Laurent TOURNIER - La saison d'été a été globalement bonne. Je dis bien "globalement" car, si l'activité a été au rendez-vous sur la côte et également à la campagne, cela a été beaucoup plus compliqué pour les établissements du centre-ville de Bordeaux et de Bordeaux Métropole en général. Depuis la rentrée, le mois de septembre est très dynamique grâce à la météo très favorable, notamment pour les restaurants bénéficiant d'une terrasse élargie. En revanche, les établissements sans terrasse et ne disposant que d'une petite salle sont dans une situation beaucoup plus difficile. Et tout le monde craint maintenant le changement de météo avec l'arrivée de l'automne.
Laurent Tournier, président de l'Umih 33 (Crédits : Umih 33).
A ce stade, quelles sont les tendances constatées par les hôteliers et restaurateurs d'ici la fin de l'année ?
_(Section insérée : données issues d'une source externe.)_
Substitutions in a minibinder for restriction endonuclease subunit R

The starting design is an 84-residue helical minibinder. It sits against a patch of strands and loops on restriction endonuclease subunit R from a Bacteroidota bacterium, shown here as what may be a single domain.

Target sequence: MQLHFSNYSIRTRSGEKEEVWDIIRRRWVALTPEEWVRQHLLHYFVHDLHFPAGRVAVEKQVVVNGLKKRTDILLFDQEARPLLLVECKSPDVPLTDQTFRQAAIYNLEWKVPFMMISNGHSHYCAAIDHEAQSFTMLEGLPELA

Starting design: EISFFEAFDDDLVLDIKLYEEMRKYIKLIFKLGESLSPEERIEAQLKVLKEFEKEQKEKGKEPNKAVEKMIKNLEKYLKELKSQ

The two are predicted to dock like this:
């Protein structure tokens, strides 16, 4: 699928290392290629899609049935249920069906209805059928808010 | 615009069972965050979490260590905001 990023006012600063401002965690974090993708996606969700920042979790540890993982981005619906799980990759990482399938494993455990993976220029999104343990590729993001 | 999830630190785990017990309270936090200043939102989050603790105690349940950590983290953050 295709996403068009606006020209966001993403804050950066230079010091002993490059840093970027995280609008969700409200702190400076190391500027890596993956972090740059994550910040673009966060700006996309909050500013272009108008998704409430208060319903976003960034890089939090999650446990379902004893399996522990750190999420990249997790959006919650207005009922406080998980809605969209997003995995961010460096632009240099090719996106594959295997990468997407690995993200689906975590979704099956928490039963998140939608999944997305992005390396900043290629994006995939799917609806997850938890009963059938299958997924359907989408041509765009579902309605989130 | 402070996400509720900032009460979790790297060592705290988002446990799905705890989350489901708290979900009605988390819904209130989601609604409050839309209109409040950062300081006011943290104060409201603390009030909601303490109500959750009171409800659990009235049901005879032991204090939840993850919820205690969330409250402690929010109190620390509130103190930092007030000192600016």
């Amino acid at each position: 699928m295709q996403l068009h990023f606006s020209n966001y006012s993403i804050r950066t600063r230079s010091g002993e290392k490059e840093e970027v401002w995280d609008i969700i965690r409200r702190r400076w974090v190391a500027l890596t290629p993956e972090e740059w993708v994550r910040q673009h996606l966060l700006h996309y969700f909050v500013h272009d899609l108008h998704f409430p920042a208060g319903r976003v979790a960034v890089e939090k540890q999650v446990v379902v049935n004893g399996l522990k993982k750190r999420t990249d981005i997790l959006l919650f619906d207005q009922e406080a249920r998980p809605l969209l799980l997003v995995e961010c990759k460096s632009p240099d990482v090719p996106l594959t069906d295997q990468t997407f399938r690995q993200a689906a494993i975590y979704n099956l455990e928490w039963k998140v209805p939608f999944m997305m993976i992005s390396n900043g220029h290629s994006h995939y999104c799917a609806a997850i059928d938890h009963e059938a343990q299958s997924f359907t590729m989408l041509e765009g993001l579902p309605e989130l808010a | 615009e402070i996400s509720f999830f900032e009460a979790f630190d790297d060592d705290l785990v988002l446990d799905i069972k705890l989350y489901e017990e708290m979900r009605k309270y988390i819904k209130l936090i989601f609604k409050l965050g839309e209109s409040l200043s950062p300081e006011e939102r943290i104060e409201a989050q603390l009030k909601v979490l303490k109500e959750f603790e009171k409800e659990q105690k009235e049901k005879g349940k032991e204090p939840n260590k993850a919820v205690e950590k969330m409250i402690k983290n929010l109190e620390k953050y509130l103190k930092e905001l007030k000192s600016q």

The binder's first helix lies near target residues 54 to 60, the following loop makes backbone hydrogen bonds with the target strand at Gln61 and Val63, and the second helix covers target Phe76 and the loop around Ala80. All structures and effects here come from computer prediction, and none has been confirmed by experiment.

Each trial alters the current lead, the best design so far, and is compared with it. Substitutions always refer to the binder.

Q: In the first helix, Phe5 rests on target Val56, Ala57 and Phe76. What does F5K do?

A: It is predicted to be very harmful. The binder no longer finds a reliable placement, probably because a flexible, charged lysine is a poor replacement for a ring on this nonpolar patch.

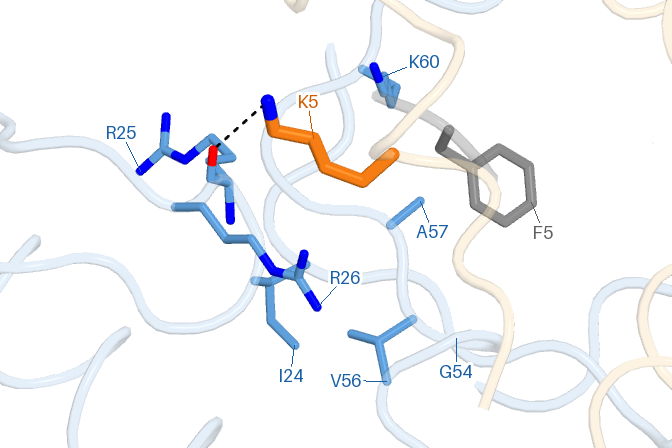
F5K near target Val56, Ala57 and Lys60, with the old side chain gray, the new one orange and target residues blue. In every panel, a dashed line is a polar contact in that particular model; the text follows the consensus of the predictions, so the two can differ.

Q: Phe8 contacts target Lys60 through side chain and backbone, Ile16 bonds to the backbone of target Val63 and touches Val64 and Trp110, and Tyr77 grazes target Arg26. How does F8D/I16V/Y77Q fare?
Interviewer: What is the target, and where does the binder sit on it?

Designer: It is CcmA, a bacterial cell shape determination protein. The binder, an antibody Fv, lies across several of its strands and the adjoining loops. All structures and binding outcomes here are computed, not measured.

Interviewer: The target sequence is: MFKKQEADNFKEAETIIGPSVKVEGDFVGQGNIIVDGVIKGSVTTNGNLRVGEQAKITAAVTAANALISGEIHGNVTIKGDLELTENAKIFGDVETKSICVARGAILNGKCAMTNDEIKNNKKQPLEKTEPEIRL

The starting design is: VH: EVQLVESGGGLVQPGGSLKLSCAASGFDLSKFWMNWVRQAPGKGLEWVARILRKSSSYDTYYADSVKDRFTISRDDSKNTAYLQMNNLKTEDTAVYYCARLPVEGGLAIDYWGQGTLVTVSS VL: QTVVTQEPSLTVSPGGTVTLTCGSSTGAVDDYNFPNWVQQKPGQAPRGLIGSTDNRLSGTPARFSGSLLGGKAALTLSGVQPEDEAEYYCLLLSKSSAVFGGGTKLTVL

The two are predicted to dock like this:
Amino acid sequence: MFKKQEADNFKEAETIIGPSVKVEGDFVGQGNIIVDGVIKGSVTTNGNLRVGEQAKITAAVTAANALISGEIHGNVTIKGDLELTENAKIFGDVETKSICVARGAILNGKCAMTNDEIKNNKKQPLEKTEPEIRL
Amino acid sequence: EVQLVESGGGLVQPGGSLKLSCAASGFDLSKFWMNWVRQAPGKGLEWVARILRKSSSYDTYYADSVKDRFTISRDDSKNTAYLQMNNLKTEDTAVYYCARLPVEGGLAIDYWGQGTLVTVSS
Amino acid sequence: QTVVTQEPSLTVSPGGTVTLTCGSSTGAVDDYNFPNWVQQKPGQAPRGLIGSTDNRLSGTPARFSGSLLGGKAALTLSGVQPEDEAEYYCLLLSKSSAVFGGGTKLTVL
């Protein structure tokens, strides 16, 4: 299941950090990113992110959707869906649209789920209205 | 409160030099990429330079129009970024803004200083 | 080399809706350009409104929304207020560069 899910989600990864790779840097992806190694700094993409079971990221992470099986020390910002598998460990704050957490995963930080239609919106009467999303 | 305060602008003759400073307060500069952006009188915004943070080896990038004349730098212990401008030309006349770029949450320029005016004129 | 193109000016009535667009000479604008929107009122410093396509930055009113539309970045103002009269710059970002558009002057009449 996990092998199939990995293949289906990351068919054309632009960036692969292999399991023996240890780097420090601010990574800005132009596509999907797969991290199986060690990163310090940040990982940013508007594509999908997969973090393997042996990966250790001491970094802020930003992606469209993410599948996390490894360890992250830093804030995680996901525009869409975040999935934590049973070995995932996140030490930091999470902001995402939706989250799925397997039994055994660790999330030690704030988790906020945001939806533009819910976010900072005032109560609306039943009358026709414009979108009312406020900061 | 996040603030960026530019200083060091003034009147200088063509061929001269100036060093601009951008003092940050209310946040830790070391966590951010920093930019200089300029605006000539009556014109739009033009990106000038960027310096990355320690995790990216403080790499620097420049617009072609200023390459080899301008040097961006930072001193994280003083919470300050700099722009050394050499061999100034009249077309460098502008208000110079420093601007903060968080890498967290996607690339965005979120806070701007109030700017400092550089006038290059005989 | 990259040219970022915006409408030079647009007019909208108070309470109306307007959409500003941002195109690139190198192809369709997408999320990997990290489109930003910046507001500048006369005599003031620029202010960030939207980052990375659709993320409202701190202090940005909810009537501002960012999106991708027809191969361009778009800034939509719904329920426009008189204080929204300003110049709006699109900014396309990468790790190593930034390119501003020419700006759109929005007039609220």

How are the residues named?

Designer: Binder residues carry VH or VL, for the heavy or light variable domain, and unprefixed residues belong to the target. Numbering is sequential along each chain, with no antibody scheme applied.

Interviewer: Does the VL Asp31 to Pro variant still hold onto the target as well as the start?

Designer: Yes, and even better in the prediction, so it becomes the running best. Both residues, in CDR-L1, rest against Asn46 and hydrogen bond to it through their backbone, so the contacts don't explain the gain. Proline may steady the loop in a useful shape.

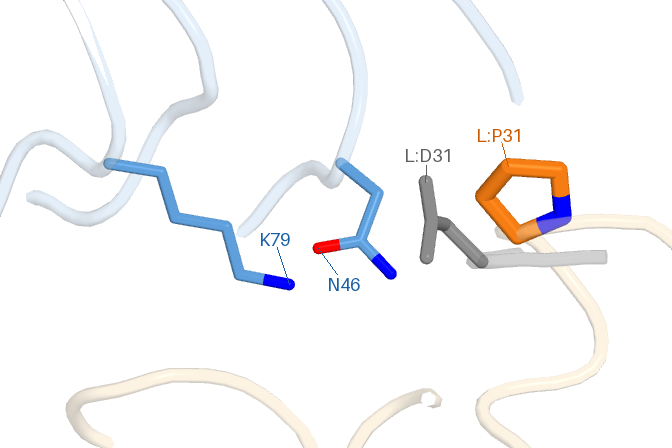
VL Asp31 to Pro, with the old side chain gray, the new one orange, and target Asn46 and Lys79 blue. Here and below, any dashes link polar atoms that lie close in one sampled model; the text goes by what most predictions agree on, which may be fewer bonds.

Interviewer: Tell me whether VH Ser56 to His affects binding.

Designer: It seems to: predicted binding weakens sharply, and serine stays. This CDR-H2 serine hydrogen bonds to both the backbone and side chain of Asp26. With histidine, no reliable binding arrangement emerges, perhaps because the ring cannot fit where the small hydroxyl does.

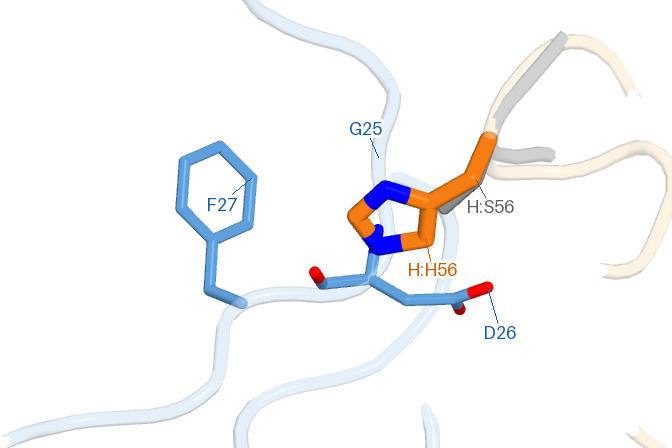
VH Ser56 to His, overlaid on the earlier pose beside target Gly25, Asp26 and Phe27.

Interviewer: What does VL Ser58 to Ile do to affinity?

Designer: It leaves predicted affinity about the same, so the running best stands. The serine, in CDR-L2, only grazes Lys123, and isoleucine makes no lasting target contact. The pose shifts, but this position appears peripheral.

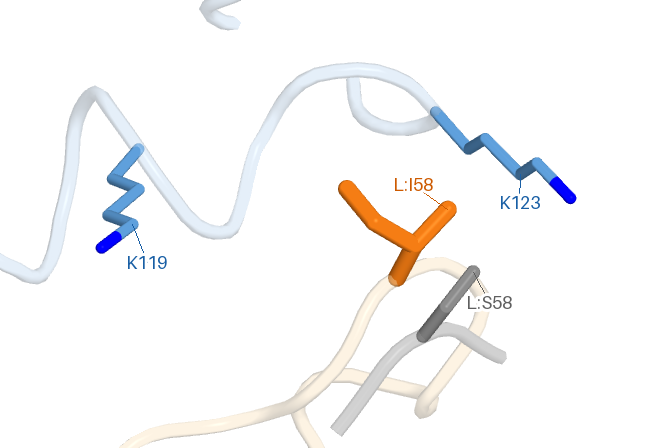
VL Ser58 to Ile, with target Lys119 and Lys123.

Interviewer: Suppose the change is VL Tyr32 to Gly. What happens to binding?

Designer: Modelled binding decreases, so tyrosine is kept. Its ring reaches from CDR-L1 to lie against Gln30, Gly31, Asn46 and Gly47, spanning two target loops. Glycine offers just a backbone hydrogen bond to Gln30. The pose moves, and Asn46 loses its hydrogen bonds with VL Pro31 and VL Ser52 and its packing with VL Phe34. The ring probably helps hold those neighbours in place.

Il y a une grande inquiétude, tout particulièrement chez les hôteliers bordelais ! Sur la côte, la saison devrait s'achever plus tôt que d'habitude mais ce n'est pas dramatique. En revanche, à Bordeaux, certains hôtels, y compris de grands établissements, songent à fermer le rideau jusqu'à la levée des mesures sanitaires. Et on peut les comprendre : alors qu'ils sont en général à 80 ou 90 % de taux d'occupation en septembre, là ils se retrouvent à 15 ou 20 %, voire 30 % dans les moins pires des cas ! Il n'y a plus d'évènements, ni grand public, ni profesionnel [Lire ci-dessous], pas de touristes étrangers et moins de clients professionnels avec les nouvelles habitudes de télétravail qui ont un impact sur l'activité des hôtels mais aussi sur celle de la petite restauration de midi. Résultat, les carnets de commandes des hôtels bordelais sont vides jusqu'au mois de décembre... C'est extrêmement préoccupant ! Et tout cela a des conséquences en cascade pour les taxis, les traiteurs et tous les métiers qui dépendent directement de l'activité évènementielle. Pour tous ces métiers, ce n'est pas une fermeture administrative mais ça y ressemble. Et le plus inquiétant c'est qu'il n'y aucune aucune perspective d'avenir aujourd'hui. Pour toute une partie de la profession, c'est un peu la chronique d'un mort annoncée.